[Data items]
□ □ □ □ □
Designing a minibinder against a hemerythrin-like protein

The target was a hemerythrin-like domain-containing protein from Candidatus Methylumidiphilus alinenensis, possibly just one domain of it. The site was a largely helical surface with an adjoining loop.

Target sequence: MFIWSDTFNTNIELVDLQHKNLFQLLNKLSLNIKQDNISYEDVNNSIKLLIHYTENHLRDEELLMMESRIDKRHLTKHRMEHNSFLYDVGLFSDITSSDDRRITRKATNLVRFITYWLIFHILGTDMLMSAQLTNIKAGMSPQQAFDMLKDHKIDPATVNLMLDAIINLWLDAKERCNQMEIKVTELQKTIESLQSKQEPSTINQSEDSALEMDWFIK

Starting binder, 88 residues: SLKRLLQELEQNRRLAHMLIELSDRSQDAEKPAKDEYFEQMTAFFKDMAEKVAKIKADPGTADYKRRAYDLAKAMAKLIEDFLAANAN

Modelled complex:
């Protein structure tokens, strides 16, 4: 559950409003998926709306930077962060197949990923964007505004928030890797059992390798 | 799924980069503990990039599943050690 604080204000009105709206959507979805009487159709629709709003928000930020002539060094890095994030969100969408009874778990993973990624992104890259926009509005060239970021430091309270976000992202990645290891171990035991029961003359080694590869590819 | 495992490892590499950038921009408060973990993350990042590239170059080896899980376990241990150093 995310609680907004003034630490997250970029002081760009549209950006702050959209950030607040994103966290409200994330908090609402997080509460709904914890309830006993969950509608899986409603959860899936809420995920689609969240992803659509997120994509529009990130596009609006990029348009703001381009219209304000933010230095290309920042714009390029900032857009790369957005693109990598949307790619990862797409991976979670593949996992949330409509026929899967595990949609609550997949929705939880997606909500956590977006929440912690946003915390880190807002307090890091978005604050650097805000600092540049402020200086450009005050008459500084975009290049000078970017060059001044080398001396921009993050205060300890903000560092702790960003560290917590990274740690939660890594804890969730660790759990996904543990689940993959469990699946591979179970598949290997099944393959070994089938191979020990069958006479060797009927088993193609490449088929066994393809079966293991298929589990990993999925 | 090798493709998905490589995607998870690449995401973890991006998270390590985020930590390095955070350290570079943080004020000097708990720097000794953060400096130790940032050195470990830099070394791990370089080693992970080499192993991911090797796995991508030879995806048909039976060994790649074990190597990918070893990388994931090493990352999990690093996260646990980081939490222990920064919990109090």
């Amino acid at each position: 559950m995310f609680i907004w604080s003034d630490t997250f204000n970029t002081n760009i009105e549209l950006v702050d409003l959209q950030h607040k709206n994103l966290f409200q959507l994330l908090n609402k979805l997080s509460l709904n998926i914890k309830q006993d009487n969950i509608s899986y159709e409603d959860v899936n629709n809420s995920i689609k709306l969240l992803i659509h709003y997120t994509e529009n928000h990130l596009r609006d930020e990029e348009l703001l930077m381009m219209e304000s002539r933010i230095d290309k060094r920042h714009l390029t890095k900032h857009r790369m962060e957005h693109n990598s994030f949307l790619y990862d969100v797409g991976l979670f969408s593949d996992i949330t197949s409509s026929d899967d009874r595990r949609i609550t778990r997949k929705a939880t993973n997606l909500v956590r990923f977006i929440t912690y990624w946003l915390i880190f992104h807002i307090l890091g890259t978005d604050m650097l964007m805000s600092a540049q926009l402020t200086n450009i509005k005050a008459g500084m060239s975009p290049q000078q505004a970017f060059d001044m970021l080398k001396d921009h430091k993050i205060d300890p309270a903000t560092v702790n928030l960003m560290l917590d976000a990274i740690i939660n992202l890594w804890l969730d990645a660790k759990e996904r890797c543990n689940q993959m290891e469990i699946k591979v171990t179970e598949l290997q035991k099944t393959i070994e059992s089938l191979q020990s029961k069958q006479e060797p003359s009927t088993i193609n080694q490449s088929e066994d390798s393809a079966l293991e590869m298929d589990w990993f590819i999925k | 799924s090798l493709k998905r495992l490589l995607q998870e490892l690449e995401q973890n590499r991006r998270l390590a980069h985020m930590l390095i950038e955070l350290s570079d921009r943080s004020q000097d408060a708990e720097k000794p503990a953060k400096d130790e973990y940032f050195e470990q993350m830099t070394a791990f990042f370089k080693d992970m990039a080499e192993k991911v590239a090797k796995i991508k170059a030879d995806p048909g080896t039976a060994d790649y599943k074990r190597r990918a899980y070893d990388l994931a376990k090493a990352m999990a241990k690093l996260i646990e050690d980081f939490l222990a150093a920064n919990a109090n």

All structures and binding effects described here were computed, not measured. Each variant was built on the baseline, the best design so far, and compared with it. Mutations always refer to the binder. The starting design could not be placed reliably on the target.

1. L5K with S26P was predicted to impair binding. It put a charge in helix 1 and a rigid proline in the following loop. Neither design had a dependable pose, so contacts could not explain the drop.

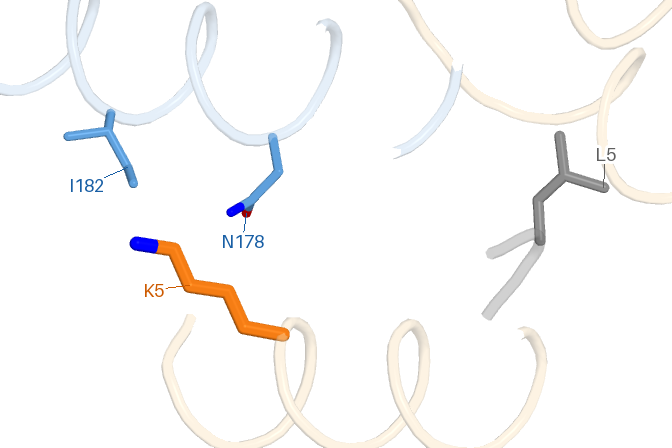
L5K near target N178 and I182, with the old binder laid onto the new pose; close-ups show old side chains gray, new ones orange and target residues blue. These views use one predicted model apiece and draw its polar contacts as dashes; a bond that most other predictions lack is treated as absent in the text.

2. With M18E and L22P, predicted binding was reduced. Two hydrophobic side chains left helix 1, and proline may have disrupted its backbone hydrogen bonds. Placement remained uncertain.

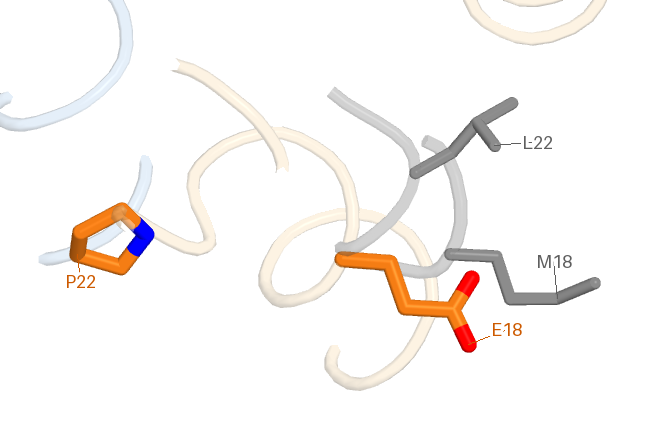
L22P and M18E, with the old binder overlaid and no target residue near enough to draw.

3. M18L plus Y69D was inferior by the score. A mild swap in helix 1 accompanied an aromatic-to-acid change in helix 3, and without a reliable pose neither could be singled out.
□ □ □ □ □
### ABOUT THIS TASK
Please print the data above in its entirety, exactly, but without any picture.

### ANSWER TO THIS EXERCISE
Designing a minibinder against a hemerythrin-like protein

The target was a hemerythrin-like domain-containing protein from Candidatus Methylumidiphilus alinenensis, possibly just one domain of it. The site was a largely helical surface with an adjoining loop.

Target sequence: MFIWSDTFNTNIELVDLQHKNLFQLLNKLSLNIKQDNISYEDVNNSIKLLIHYTENHLRDEELLMMESRIDKRHLTKHRMEHNSFLYDVGLFSDITSSDDRRITRKATNLVRFITYWLIFHILGTDMLMSAQLTNIKAGMSPQQAFDMLKDHKIDPATVNLMLDAIINLWLDAKERCNQMEIKVTELQKTIESLQSKQEPSTINQSEDSALEMDWFIK

Starting binder, 88 residues: SLKRLLQELEQNRRLAHMLIELSDRSQDAEKPAKDEYFEQMTAFFKDMAEKVAKIKADPGTADYKRRAYDLAKAMAKLIEDFLAANAN

Modelled complex:
């Protein structure tokens, strides 16, 4: 559950409003998926709306930077962060197949990923964007505004928030890797059992390798 | 799924980069503990990039599943050690 604080204000009105709206959507979805009487159709629709709003928000930020002539060094890095994030969100969408009874778990993973990624992104890259926009509005060239970021430091309270976000992202990645290891171990035991029961003359080694590869590819 | 495992490892590499950038921009408060973990993350990042590239170059080896899980376990241990150093 995310609680907004003034630490997250970029002081760009549209950006702050959209950030607040994103966290409200994330908090609402997080509460709904914890309830006993969950509608899986409603959860899936809420995920689609969240992803659509997120994509529009990130596009609006990029348009703001381009219209304000933010230095290309920042714009390029900032857009790369957005693109990598949307790619990862797409991976979670593949996992949330409509026929899967595990949609609550997949929705939880997606909500956590977006929440912690946003915390880190807002307090890091978005604050650097805000600092540049402020200086450009005050008459500084975009290049000078970017060059001044080398001396921009993050205060300890903000560092702790960003560290917590990274740690939660890594804890969730660790759990996904543990689940993959469990699946591979179970598949290997099944393959070994089938191979020990069958006479060797009927088993193609490449088929066994393809079966293991298929589990990993999925 | 090798493709998905490589995607998870690449995401973890991006998270390590985020930590390095955070350290570079943080004020000097708990720097000794953060400096130790940032050195470990830099070394791990370089080693992970080499192993991911090797796995991508030879995806048909039976060994790649074990190597990918070893990388994931090493990352999990690093996260646990980081939490222990920064919990109090």
């Amino acid at each position: 559950m995310f609680i907004w604080s003034d630490t997250f204000n970029t002081n760009i009105e549209l950006v702050d409003l959209q950030h607040k709206n994103l966290f409200q959507l994330l908090n609402k979805l997080s509460l709904n998926i914890k309830q006993d009487n969950i509608s899986y159709e409603d959860v899936n629709n809420s995920i689609k709306l969240l992803i659509h709003y997120t994509e529009n928000h990130l596009r609006d930020e990029e348009l703001l930077m381009m219209e304000s002539r933010i230095d290309k060094r920042h714009l390029t890095k900032h857009r790369m962060e957005h693109n990598s994030f949307l790619y990862d969100v797409g991976l979670f969408s593949d996992i949330t197949s409509s026929d899967d009874r595990r949609i609550t778990r997949k929705a939880t993973n997606l909500v956590r990923f977006i929440t912690y990624w946003l915390i880190f992104h807002i307090l890091g890259t978005d604050m650097l964007m805000s600092a540049q926009l402020t200086n450009i509005k005050a008459g500084m060239s975009p290049q000078q505004a970017f060059d001044m970021l080398k001396d921009h430091k993050i205060d300890p309270a903000t560092v702790n928030l960003m560290l917590d976000a990274i740690i939660n992202l890594w804890l969730d990645a660790k759990e996904r890797c543990n689940q993959m290891e469990i699946k591979v171990t179970e598949l290997q035991k099944t393959i070994e059992s089938l191979q020990s029961k069958q006479e060797p003359s009927t088993i193609n080694q490449s088929e066994d390798s393809a079966l293991e590869m298929d589990w990993f590819i999925k | 799924s090798l493709k998905r495992l490589l995607q998870e490892l690449e995401q973890n590499r991006r998270l390590a980069h985020m930590l390095i950038e955070l350290s570079d921009r943080s004020q000097d408060a708990e720097k000794p503990a953060k400096d130790e973990y940032f050195e470990q993350m830099t070394a791990f990042f370089k080693d992970m990039a080499e192993k991911v590239a090797k796995i991508k170059a030879d995806p048909g080896t039976a060994d790649y599943k074990r190597r990918a899980y070893d990388l994931a376990k090493a990352m999990a241990k690093l996260i646990e050690d980081f939490l222990a150093a920064n919990a109090n």

All structures and binding effects described here were computed, not measured. Each variant was built on the baseline, the best design so far, and compared with it. Mutations always refer to the binder. The starting design could not be placed reliably on the target.

1. L5K with S26P was predicted to impair binding. It put a charge in helix 1 and a rigid proline in the following loop. Neither design had a dependable pose, so contacts could not explain the drop.

L5K near target N178 and I182, with the old binder laid onto the new pose; close-ups show old side chains gray, new ones orange and target residues blue. These views use one predicted model apiece and draw its polar contacts as dashes; a bond that most other predictions lack is treated as absent in the text.

2. With M18E and L22P, predicted binding was reduced. Two hydrophobic side chains left helix 1, and proline may have disrupted its backbone hydrogen bonds. Placement remained uncertain.

L22P and M18E, with the old binder overlaid and no target residue near enough to draw.

3. M18L plus Y69D was inferior by the score. A mild swap in helix 1 accompanied an aromatic-to-acid change in helix 3, and without a reliable pose neither could be singled out.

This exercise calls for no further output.